Indicate, with the number alone, how many lines in the listing below hold the string "contacts".

------ Extracted records

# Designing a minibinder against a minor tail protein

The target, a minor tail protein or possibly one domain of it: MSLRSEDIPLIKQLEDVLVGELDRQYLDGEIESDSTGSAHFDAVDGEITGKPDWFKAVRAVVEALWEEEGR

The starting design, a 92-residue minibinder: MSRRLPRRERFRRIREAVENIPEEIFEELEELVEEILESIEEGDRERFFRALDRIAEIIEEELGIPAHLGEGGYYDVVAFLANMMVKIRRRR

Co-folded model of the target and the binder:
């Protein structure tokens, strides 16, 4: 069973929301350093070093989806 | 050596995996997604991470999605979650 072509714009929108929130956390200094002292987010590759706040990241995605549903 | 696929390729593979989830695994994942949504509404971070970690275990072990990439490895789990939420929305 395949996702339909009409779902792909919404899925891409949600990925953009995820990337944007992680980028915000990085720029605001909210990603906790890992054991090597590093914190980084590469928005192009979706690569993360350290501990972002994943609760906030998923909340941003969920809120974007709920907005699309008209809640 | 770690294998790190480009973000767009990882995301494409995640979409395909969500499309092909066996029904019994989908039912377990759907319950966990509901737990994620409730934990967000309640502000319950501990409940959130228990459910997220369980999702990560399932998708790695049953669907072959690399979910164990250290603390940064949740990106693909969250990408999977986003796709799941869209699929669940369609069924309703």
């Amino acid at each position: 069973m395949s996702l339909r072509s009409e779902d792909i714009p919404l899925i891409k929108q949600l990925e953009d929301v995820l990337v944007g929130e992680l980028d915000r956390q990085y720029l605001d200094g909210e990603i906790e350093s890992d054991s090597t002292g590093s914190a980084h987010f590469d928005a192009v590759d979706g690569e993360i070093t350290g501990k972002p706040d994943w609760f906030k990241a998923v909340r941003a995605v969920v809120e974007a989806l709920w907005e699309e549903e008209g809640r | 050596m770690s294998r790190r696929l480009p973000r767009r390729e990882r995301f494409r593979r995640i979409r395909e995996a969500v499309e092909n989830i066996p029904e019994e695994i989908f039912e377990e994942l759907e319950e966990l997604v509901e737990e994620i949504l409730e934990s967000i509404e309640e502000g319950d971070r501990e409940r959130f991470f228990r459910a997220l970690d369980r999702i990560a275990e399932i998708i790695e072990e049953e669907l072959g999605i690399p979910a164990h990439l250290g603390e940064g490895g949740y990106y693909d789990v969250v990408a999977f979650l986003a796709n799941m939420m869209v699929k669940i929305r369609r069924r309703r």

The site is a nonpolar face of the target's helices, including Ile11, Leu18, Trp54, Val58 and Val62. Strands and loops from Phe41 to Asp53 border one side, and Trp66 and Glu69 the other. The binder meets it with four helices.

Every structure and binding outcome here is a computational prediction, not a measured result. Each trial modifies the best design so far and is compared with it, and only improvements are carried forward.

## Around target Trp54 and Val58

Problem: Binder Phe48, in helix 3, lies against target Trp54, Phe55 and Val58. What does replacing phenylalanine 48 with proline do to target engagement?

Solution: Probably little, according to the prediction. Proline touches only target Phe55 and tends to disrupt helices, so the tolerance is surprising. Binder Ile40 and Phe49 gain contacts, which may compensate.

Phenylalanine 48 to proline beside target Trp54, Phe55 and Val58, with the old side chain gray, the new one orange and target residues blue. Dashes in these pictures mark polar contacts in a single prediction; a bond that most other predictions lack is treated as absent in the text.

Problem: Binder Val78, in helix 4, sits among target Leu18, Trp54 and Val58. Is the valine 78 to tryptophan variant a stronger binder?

------------

| Result |
2